Di sisi lain, terlihat pula kegetiran seorang Presiden karena ucapannya tidak didengar lagi oleh para jenderal yang dulu sangat patuh kepadanya.

"Komando dan perintahnya tidak dimuat oleh surat kabar, ucapannya dipelintir. Bahkan dia pernah menerima pamflet yang menuduhnya sebagai dalang utama G30S. Soekarno marah dan sangat geram. Ia memaki dalam bahasa Belanda, bahasa yang dikuasainya sampai kosakata caci makinya," tulis Asvi.

(Baca: Jelang Lahirnya Supersemar, Soekarno Ketakutan Istana Dikepung Pasukan Liar)

Dalam buku versi pemerintah, masa ini dilukiskan sebagai era konsolidasi pendukung Orde Baru; tentara, mahasiswa dan rakyat, untuk membasmi PKI serta membersihkan orang-orang pendukung Soekarno.

Perlawanan dari kelompok  pendukung Soekarno bukannya tidak ada. Sebanyak 92 menteri menyatakan kesetiaannya pada 20 Januari 1966.

Pada 27 Februari 1966 diadakan juga Rapat Raksasa Kesetiaan kepada Pemimpin Besar Revolusi Bung Karno di Bandung.

Beberapa partai politik dan organisasi masyarakat pun tidak membenarkan aksi demonstrasi yang bisa membahayakan jalannya revolusi dan merongrong kewibawaan Pemimpin Besar Revolusi.

Meski begitu, upaya menghancurkan barisan pendukung Soekarno terus dilakukan. Supersemar juga disebut menjadi "surat kuasa" yang ironisnya digunakan untuk menyusutkan kekuatan pendukung Soekarno.

Setelah mendapatkan Supersemar, Soeharto langsung membubarkan PKI dan menangkap 15 menteri pendukung Soekarno, atas tuduhan terlibat G30S.

Memasuki tahun 1966-1967, Soekarno mulai tampak lelah dan putus asa.
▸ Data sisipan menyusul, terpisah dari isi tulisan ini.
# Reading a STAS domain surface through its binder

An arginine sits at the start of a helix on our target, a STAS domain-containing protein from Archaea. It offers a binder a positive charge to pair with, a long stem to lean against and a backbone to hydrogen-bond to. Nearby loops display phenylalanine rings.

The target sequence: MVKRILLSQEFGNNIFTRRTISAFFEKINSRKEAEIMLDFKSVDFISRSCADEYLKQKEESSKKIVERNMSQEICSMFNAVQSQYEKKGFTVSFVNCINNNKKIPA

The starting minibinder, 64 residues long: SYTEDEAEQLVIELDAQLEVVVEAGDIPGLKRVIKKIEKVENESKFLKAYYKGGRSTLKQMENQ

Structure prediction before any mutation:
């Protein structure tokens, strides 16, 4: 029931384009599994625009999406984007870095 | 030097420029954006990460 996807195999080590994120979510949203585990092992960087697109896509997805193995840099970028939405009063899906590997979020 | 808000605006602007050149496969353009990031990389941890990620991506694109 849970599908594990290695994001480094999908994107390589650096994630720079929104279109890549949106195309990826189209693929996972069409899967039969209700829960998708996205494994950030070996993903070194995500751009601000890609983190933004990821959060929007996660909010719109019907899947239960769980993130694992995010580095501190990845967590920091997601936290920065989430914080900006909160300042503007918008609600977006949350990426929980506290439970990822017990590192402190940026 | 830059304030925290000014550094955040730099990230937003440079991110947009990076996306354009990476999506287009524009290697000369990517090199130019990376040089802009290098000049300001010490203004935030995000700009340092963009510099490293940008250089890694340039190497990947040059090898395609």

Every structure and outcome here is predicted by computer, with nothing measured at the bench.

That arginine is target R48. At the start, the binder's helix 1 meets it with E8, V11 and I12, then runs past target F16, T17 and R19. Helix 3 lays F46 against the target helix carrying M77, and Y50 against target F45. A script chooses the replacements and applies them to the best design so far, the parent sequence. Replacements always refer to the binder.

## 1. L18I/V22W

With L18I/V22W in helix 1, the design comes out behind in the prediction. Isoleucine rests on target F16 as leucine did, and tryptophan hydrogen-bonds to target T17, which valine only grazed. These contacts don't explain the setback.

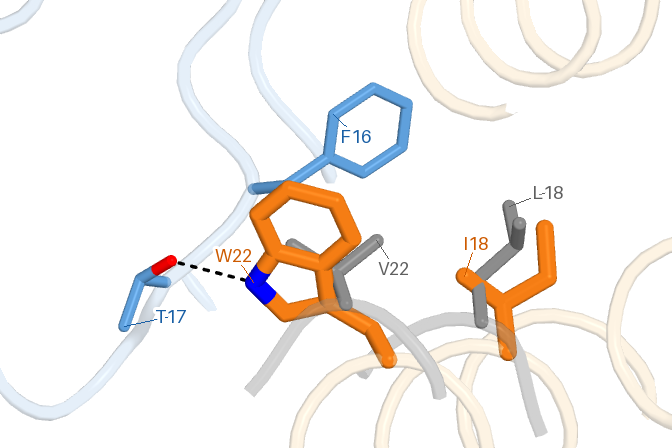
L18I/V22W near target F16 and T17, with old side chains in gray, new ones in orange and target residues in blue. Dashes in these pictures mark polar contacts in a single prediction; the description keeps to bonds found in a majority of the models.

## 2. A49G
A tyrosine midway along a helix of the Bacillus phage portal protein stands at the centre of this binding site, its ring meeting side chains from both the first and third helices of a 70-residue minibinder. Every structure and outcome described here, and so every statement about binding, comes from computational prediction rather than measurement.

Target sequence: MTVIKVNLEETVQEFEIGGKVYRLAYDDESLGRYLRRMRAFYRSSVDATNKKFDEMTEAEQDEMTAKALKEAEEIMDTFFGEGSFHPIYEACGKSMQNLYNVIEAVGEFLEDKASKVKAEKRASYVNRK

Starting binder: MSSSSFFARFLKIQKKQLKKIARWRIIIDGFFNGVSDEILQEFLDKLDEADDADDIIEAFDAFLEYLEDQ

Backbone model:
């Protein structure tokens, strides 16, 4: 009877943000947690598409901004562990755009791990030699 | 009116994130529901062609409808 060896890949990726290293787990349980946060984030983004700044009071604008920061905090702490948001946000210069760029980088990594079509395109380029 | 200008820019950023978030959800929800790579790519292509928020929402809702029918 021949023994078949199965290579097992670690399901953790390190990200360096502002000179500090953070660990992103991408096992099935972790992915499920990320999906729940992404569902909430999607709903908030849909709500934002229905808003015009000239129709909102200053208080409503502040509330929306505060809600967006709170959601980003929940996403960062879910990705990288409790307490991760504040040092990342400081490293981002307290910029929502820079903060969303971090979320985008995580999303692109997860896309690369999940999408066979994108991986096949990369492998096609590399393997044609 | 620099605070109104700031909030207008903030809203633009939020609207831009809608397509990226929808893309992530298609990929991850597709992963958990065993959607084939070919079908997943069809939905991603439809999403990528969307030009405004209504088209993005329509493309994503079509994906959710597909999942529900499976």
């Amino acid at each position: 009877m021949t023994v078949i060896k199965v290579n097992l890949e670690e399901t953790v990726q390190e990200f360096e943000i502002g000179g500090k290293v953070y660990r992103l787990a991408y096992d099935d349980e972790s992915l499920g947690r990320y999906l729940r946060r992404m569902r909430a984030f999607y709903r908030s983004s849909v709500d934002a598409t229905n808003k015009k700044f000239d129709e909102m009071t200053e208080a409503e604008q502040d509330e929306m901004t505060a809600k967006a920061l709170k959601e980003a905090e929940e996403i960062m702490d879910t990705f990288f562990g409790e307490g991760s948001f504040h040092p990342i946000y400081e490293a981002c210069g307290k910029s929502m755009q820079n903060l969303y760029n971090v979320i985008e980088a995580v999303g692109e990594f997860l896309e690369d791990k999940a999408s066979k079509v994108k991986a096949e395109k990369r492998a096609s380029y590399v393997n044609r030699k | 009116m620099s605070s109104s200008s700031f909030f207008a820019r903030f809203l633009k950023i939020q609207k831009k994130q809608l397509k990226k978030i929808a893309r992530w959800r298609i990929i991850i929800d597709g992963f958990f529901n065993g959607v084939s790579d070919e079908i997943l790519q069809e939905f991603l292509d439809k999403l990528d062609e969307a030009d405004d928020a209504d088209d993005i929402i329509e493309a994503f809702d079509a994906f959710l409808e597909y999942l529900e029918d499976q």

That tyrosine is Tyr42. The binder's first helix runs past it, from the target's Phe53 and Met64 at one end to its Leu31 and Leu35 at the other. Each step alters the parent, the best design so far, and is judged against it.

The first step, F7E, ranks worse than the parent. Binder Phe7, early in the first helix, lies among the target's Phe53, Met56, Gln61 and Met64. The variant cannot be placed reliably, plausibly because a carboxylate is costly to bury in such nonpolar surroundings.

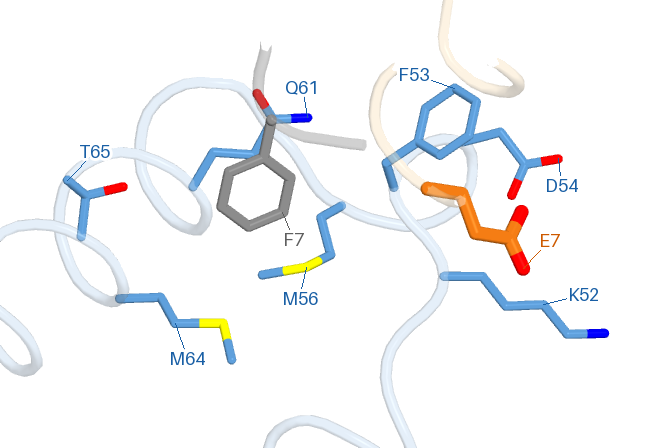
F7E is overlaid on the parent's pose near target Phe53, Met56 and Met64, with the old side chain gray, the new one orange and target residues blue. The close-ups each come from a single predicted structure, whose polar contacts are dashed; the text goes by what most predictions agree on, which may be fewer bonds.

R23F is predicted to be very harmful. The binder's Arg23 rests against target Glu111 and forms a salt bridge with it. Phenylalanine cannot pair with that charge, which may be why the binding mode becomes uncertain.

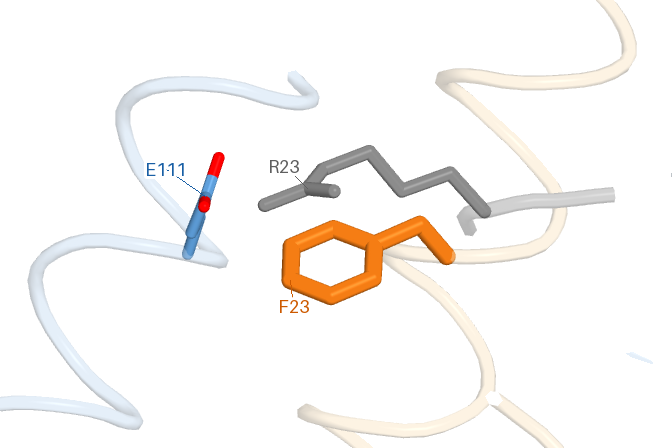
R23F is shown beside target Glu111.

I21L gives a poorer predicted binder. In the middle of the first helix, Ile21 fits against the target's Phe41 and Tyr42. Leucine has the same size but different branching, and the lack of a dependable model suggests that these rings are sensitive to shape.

Bulan Mei 1966 dalam peringatan Hari Kebangkitan Nasional, ia tidak mau bicara.

Pada pelantikan Omar Senoadji sebagai Menteri Kehakiman, Juni 1966, ia hanya berpidato sangat singkat. Ketika kemudian ia berpidato lagi, suaranya sudah semakin lemah.

Namun, semangat "perlawanan" dari Soekarno kembali muncul di hari peringatan proklamasi Indonesia, 17 Agustus 1966.
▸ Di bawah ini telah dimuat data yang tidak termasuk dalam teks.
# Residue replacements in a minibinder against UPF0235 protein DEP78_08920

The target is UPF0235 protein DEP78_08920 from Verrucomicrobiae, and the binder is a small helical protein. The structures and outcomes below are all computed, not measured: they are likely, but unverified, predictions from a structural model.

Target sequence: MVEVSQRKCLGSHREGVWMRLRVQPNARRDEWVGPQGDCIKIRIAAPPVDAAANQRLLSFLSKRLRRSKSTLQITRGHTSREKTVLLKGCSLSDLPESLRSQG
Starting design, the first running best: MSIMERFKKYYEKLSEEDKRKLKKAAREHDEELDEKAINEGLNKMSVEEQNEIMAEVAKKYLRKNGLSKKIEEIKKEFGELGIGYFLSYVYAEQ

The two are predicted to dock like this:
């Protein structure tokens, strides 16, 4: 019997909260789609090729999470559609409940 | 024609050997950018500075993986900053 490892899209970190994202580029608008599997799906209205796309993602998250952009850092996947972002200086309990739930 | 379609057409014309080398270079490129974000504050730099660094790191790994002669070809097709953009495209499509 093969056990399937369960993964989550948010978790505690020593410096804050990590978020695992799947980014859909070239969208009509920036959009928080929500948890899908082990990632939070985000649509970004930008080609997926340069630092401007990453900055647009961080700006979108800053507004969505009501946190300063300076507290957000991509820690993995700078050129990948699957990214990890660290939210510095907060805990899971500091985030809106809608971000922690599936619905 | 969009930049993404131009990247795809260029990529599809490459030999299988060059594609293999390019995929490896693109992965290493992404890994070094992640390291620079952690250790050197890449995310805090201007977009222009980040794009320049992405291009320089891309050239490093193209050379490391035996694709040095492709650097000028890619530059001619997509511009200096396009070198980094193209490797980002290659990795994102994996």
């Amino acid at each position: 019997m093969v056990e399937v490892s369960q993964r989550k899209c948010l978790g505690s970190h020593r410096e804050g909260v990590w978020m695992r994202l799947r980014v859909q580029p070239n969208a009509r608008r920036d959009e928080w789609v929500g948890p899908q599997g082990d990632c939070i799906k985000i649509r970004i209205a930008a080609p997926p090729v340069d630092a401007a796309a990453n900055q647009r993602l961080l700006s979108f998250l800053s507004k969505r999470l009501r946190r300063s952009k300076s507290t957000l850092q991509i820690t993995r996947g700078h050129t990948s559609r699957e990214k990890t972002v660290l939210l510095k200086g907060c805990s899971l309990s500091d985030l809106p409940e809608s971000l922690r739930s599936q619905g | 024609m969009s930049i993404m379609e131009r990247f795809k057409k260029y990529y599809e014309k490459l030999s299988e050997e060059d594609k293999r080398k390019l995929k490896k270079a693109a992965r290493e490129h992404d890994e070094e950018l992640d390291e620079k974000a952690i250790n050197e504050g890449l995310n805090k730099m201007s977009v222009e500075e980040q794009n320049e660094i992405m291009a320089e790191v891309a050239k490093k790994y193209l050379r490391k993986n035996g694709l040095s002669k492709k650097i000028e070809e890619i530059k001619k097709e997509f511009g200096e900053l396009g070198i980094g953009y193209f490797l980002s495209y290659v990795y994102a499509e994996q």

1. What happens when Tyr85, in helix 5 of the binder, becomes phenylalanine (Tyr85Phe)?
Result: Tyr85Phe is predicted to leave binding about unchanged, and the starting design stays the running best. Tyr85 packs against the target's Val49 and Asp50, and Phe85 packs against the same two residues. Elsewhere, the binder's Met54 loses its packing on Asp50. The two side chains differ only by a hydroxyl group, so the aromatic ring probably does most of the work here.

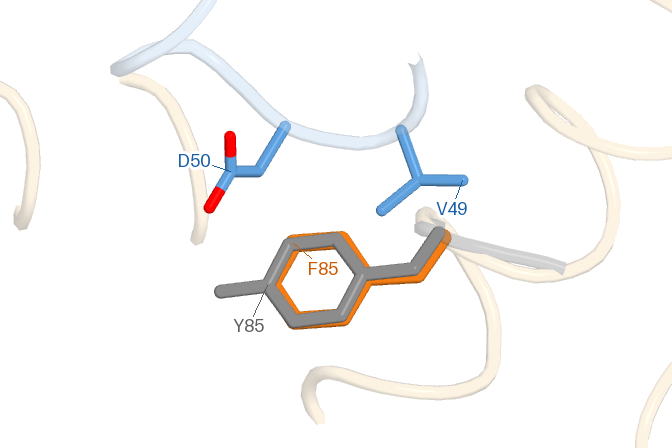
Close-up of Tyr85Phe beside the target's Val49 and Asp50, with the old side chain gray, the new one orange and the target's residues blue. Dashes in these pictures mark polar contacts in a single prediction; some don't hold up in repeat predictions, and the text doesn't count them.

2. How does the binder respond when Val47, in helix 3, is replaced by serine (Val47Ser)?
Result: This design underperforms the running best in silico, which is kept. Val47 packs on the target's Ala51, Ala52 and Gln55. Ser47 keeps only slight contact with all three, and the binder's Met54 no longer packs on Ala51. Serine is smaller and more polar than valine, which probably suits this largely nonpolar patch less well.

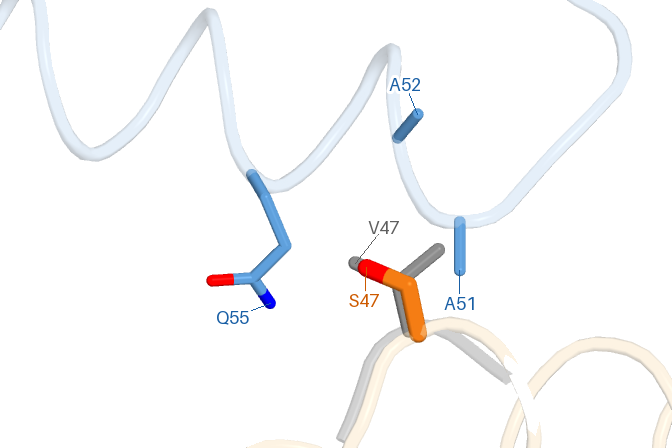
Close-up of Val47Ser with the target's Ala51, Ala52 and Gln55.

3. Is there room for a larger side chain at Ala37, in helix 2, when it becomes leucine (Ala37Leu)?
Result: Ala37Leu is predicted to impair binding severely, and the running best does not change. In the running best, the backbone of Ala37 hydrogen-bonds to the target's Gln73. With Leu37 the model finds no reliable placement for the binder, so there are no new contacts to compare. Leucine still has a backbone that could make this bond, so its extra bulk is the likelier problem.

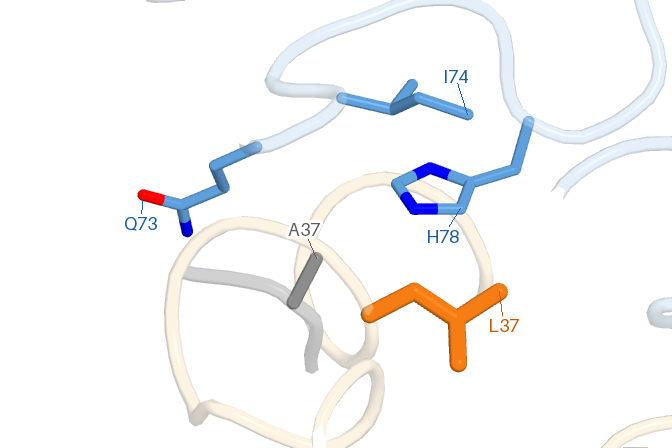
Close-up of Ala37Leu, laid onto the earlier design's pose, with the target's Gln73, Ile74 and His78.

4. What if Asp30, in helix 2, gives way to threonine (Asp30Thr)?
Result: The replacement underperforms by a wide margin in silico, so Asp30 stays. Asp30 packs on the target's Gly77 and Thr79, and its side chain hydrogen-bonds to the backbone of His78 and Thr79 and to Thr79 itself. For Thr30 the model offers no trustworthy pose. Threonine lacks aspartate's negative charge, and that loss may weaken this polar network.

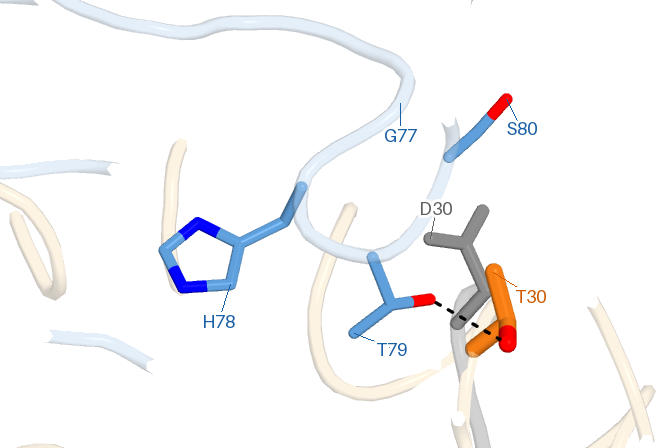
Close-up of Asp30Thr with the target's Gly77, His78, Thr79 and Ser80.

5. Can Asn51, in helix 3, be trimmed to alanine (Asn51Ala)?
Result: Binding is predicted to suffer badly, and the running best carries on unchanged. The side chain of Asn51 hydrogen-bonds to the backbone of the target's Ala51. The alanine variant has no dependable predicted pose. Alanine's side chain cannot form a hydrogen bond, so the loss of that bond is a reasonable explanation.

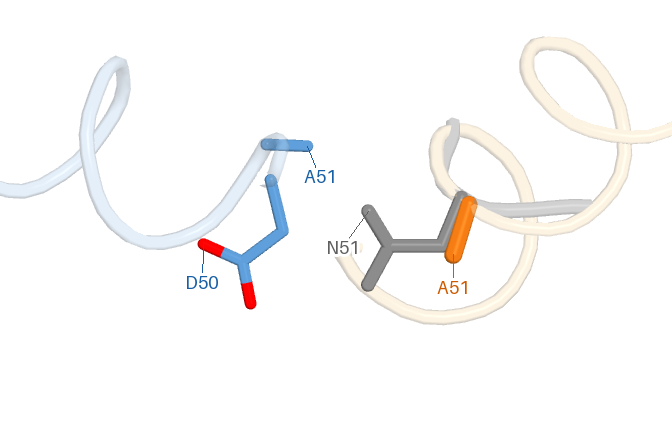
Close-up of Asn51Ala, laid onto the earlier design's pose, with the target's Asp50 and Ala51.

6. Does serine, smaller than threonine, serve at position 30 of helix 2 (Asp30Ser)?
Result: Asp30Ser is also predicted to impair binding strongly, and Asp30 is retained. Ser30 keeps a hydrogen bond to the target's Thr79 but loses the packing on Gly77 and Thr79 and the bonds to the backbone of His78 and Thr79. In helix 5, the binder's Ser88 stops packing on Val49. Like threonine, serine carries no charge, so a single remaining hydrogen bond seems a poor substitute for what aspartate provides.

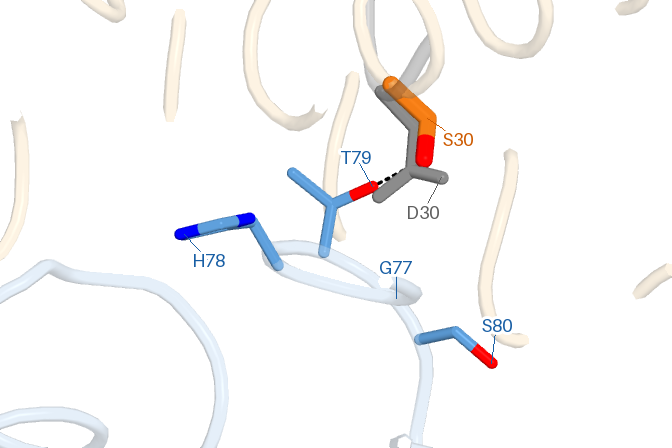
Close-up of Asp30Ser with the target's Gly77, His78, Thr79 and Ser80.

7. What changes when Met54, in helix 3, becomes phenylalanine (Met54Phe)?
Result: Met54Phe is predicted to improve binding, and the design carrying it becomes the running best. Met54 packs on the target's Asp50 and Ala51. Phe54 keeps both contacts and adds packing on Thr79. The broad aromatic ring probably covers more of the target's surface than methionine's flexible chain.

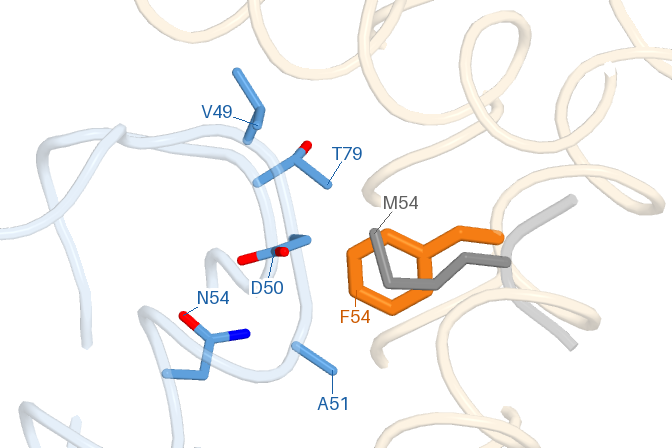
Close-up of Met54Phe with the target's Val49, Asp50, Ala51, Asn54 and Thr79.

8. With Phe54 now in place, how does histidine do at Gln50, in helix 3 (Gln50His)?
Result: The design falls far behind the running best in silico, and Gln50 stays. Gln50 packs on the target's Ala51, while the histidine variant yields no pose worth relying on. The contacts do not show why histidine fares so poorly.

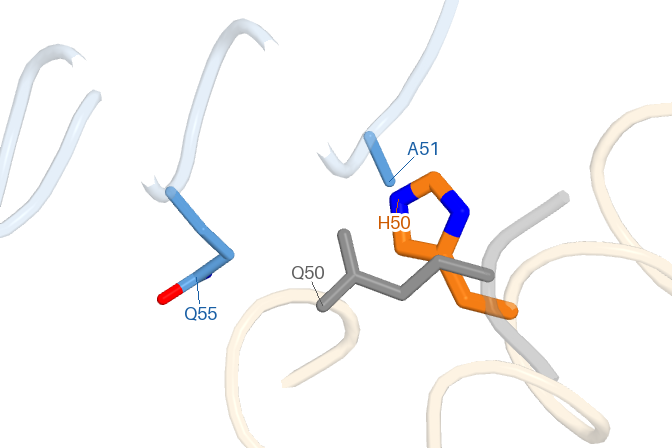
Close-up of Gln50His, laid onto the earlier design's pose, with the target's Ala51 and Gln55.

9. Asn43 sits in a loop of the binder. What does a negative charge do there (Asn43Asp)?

Dalam pidato yang berjudul "Jangan Sekali-kali Meninggalkan Sejarah", Soekarno secara tidak langsung mengungkap bahwa Supersemar disalahtafsirkan untuk mengakhiri kekuasaannya.
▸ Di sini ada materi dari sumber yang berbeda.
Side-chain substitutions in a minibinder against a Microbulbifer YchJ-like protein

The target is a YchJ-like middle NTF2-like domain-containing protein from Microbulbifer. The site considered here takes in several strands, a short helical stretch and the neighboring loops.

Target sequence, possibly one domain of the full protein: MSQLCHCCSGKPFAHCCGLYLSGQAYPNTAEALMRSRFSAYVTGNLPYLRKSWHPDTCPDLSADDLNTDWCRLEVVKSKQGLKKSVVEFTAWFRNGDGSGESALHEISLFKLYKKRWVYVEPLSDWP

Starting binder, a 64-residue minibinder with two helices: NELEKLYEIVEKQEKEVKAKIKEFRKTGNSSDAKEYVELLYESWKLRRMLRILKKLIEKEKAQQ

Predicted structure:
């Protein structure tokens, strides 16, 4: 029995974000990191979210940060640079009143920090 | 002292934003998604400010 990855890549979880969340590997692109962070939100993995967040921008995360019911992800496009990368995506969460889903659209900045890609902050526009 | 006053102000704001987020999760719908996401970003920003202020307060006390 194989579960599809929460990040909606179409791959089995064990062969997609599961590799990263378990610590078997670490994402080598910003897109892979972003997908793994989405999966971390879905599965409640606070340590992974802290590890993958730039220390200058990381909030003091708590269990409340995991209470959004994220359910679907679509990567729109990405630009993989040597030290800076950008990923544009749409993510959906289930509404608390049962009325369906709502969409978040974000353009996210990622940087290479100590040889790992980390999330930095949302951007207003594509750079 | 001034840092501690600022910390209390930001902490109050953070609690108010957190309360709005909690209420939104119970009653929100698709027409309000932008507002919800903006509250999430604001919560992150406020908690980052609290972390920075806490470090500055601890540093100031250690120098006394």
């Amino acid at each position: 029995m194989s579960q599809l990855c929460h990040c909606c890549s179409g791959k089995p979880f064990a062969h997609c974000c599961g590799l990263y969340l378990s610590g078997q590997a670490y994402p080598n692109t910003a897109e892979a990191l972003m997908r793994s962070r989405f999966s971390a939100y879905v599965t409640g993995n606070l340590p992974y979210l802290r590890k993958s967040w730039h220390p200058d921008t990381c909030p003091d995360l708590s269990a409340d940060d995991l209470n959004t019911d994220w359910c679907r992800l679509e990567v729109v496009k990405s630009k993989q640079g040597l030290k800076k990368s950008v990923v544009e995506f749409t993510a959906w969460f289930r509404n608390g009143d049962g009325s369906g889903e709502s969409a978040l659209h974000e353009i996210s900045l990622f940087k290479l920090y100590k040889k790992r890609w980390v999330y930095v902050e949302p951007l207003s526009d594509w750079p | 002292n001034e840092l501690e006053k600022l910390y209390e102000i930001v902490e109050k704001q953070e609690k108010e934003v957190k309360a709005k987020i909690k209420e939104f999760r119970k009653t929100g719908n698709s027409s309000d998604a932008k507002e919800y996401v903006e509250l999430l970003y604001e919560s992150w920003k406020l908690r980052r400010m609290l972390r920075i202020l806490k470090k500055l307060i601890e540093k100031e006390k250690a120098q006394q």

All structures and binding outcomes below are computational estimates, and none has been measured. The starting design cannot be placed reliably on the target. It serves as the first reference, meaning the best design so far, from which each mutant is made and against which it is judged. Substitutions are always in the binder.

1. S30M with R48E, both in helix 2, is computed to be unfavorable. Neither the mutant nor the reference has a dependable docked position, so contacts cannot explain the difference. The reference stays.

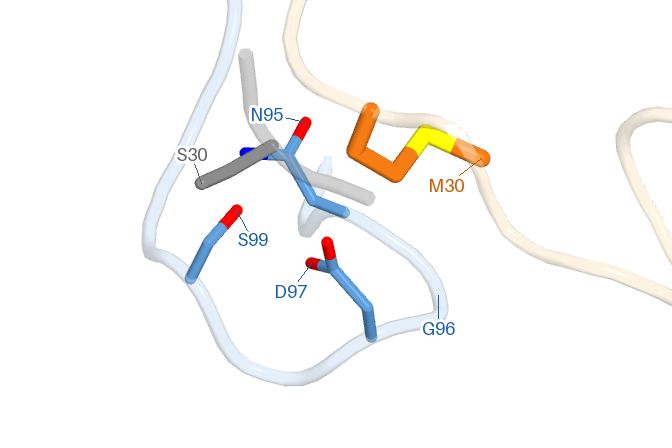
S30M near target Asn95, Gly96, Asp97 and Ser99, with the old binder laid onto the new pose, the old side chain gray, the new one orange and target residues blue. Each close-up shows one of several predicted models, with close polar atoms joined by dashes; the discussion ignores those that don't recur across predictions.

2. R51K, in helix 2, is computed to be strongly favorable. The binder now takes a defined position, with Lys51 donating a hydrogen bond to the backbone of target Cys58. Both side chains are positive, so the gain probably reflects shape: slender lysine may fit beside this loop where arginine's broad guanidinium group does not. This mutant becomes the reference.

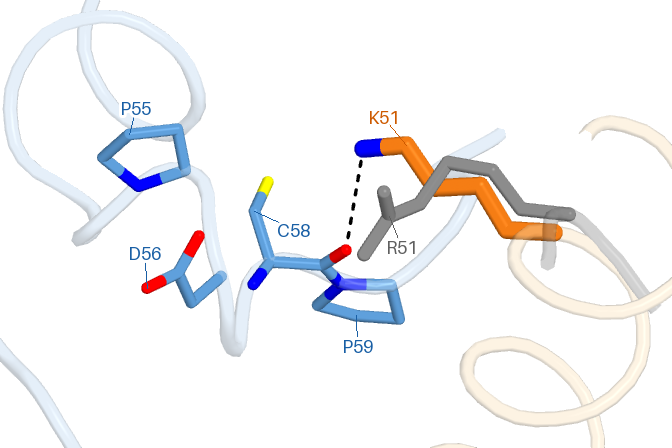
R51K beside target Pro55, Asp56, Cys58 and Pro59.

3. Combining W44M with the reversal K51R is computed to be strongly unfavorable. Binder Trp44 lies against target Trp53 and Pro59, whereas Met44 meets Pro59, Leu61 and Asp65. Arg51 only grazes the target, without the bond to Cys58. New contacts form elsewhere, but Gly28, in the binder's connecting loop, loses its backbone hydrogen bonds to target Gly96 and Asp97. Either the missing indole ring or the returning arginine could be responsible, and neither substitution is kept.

"Tapi itu tidak ada artinya lagi. Itu hanya pidato kenegaraan 17 Agustus 1966. Dalam arti, Soekarno boleh bilang begitu, tapi Soeharto tetap memegang kuasa," tutur Asvi.

"Perlawanan" kembali dilakiukan Soekarno dalam pidato Nawaksara yang ditolak oleh MPRS tahun 1966. Dalam pidato itu, Soekarno bersikeras tidak mau membubarkan PKI.

Soekarno mengatakan kemelut yang terjadi diakibatkan dari pertemuan tiga aspek. Pertama, pimpinan PKI yang keblinger.

"Soekarno tetap mengatakan pimpinan yang keblinger, bukan PKI-nya. Merujuk ke biro khusus PKI yang dipimpin Syam Kamaruzaman. Biro yang sifatnya tertutup, bertanggung jawab pada Aidit. Tujuannya melakukan pendekatan dan pengaruh di kalangan tentara," ujar Asvi.

Kedua, subversif Nekolim. Artinya, ada pihak-pihak asing yang diduga sudah masuk ke Indonesia, misalnya Badan Intelijen Amerika Serikat (CIA). Ketiga, ada oknum yang tidak bertanggung jawab.

"Entah ini maksudnya adalah Soeharto atau bukan. Hal itu tidak  dikatakan oleh Soekarno," tutur Asvi.